A veces, lanzarse a abrir un restaurante es un poco como ser Don Quijote cargando contra molinos de viento. En mi caso, me tomó ocho años de aventuras y desventuras convencer a alguien de que mi sueño no era una locura total, sino una misión posible.
Arrancar Araya en Singapur fue como subirse a una montaña rusa inesperada: una de esas en las que no sabes cuántas vueltas vienen hasta que ya estás en pleno viaje. Después de años entre China y Japón, soñando con un concepto de cocina chilena con acento japonés, encontrar inversionistas fue como contar un chiste interno que pocos entendían. Pero finalmente lo logramos. Con el perro y las maletas llenas de sueños, aterrizamos en Singapur.
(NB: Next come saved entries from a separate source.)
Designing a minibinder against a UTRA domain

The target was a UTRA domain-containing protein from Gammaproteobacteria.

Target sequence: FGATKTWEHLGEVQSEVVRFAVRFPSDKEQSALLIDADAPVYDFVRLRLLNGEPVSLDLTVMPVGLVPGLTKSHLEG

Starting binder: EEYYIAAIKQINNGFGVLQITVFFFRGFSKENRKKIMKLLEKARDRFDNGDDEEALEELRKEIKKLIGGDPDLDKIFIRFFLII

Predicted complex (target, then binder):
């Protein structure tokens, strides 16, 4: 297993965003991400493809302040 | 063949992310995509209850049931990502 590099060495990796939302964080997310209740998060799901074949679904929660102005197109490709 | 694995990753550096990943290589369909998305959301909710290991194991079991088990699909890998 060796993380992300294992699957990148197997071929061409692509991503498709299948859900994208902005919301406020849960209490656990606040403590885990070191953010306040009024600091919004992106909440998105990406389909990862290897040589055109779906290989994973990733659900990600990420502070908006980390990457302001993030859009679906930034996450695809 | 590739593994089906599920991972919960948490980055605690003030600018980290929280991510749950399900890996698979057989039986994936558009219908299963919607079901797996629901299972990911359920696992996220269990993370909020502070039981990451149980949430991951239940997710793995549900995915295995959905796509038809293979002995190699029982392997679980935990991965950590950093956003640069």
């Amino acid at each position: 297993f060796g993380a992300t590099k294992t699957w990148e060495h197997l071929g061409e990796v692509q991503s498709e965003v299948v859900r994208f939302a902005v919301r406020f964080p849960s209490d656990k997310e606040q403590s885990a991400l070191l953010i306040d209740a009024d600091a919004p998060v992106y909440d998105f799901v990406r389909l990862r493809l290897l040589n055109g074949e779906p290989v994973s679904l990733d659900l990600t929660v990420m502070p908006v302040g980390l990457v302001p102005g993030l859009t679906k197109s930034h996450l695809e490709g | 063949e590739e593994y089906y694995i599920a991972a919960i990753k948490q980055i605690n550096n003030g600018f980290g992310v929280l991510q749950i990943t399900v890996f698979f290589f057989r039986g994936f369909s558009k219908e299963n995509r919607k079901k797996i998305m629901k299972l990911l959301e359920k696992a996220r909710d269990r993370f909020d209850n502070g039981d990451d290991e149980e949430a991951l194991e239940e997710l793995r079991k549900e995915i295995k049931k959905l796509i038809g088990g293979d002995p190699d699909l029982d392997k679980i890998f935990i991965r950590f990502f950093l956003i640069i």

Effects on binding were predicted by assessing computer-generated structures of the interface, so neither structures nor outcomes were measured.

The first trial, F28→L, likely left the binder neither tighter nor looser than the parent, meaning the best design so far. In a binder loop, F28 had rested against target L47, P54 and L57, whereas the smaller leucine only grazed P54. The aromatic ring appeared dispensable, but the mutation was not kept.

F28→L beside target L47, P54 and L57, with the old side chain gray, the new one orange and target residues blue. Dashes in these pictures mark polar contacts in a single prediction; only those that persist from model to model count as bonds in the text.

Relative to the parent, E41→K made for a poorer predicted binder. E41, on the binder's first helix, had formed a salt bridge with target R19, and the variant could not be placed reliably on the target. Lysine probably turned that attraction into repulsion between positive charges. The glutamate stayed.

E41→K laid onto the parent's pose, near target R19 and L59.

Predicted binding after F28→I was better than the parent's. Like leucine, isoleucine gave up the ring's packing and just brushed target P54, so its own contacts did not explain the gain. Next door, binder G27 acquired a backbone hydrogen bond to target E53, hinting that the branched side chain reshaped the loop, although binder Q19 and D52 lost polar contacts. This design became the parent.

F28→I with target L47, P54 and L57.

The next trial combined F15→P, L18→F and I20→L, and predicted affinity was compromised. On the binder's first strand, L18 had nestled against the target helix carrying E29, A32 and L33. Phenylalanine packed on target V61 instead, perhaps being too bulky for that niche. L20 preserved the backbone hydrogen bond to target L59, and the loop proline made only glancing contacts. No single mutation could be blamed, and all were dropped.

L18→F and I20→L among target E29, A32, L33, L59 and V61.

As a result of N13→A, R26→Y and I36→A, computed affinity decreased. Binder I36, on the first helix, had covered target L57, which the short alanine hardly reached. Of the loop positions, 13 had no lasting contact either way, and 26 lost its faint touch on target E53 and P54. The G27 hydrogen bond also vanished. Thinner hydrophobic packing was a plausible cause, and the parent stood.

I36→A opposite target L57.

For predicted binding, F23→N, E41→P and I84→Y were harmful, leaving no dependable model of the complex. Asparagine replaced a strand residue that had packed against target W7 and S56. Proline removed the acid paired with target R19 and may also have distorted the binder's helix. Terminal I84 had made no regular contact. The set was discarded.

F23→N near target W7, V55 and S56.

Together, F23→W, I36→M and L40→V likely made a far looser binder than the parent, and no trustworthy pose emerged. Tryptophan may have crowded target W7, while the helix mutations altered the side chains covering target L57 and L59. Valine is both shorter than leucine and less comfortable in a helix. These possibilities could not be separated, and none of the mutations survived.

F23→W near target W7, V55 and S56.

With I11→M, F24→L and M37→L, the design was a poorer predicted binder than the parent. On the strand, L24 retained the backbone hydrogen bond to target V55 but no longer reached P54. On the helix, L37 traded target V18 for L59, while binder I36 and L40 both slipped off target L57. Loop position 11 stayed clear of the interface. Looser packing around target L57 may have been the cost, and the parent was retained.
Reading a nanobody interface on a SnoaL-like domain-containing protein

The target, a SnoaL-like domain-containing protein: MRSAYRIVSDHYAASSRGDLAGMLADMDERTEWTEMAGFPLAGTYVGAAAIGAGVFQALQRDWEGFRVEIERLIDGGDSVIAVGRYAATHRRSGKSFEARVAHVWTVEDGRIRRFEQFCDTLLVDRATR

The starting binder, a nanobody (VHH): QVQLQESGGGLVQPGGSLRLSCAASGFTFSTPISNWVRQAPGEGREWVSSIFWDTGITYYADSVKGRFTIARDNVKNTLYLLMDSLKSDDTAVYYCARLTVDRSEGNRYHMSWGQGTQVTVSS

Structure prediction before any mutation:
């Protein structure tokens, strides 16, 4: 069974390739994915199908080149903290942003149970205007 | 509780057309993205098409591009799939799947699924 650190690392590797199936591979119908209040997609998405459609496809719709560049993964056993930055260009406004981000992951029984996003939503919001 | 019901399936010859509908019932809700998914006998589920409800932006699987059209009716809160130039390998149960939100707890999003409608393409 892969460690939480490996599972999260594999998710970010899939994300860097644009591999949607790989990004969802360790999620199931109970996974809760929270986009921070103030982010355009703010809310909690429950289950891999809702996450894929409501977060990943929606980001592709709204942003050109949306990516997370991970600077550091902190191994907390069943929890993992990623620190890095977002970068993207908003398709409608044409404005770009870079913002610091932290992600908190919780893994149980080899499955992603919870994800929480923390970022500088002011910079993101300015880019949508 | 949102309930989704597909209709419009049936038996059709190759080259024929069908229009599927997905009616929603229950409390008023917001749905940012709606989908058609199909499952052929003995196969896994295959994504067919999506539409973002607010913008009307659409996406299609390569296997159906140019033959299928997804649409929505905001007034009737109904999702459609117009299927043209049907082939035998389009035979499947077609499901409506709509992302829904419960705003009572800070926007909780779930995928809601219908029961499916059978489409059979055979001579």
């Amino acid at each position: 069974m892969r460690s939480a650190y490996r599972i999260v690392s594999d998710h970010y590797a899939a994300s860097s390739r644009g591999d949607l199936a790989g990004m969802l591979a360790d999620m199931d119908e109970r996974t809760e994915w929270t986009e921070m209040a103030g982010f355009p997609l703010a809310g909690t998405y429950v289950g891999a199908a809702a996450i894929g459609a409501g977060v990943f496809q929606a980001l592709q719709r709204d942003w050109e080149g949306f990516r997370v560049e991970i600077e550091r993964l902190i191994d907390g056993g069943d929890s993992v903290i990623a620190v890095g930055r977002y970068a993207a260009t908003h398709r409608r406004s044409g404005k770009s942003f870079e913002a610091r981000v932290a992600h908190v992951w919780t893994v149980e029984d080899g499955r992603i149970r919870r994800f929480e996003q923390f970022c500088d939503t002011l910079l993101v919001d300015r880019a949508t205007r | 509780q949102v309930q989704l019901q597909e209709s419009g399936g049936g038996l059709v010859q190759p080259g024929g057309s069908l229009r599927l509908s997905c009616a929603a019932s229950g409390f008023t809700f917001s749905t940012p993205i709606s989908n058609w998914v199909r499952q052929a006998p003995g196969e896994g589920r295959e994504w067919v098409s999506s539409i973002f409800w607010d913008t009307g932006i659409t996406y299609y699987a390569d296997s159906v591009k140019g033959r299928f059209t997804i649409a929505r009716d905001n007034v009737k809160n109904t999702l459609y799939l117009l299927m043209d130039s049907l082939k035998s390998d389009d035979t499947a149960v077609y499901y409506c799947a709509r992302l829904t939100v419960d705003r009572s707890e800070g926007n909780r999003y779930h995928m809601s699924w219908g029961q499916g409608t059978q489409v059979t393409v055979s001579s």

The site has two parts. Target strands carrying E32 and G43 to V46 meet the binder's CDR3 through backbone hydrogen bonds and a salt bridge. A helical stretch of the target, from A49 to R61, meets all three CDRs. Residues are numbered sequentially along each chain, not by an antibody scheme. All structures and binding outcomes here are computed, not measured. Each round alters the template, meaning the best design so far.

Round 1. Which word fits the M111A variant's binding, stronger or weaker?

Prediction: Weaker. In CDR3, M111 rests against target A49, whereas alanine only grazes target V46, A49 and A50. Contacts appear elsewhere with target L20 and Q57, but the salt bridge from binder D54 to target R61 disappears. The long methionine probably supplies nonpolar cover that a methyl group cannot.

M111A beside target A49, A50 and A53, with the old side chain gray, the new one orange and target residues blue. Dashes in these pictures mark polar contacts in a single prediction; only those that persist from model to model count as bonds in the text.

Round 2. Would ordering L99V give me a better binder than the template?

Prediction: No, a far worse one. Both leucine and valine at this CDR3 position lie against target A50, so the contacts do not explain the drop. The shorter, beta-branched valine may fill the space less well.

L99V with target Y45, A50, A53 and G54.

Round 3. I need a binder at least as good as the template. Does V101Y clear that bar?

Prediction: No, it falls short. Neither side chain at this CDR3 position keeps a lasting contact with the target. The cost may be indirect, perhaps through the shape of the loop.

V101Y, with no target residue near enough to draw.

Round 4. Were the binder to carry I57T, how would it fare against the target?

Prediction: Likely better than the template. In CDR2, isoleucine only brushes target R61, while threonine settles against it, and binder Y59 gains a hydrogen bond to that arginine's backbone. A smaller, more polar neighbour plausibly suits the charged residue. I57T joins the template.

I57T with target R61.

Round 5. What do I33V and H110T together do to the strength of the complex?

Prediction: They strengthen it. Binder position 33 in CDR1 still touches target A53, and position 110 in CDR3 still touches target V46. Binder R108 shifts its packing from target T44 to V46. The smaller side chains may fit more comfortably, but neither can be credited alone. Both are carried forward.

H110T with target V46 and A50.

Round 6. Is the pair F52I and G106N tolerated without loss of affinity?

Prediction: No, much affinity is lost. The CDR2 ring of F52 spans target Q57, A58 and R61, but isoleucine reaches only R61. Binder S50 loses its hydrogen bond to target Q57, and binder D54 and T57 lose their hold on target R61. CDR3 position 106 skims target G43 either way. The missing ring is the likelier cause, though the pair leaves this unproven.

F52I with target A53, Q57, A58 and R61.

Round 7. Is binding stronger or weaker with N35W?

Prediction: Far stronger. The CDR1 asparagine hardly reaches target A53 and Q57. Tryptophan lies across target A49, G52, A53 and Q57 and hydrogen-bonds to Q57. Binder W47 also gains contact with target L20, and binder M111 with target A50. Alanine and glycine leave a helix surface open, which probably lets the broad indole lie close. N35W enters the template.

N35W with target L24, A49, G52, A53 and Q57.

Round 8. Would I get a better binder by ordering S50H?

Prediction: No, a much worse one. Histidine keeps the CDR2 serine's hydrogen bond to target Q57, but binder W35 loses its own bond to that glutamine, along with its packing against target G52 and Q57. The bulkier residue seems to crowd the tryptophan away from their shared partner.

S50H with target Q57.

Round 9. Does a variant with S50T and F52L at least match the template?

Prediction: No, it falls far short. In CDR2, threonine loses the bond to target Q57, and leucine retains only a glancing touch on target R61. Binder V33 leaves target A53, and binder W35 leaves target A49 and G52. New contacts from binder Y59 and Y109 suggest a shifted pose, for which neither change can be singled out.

Abrir un restaurante siempre es un acto de fe mezclado con un poco de locura. Al principio, nuestros comensales nos miraban con esa mezcla de curiosidad y escepticismo, como si hubiéramos traído un platillo volador lleno de sabores desconocidos: cochayuyo convertido en pebre, pescado crudo abrazado por la palta y los cítricos, pan chileno servido con mantequilla de merkén, y postres que hablaban más de memoria que de azúcar. Era una cocina que no pedía permiso, que no buscaba traducirse, sino sentirse.
Y mientras tanto, teníamos el cronómetro de Michelin contando los meses: ocho meses para demostrar que sabíamos lo que hacíamos ante esos inspectores que llegan, comen y desaparecen como ninjas gourmet.*
El gran día llegó en el momento más surrealista posible: el 25 de junio, cumpleaños de Fernanda y día de nuestro compromiso. Ahí estábamos, refrescando la página web de Michelin como si fuera el final de una serie de suspenso, hasta que un cliente nos felicitó antes de que nosotros mismos lo viéramos. Y así, entre risas y champaña a las diez de la mañana, supimos que habíamos ganado la estrella Michelin.
Además de la estrella, nos llevamos el premio a la mejor lista de vinos de Singapur, y la celebración se convirtió en una fiesta inesperada que duró hasta la madrugada, con amigos, chefs y brindis sin fin. Fue un recordatorio de que en este oficio, un día puedes estar vacío y al siguiente estar brindando por un logro increíble con la copa en alto.

Y así, como aquel hidalgo que nunca dejó de perseguir sus sueños imposibles, nosotros seguiremos buscando nuevas aventuras gastronómicas, sabiendo que cada servicio es una nueva aventura y cada plato tiene su propia historia digna de ser contada.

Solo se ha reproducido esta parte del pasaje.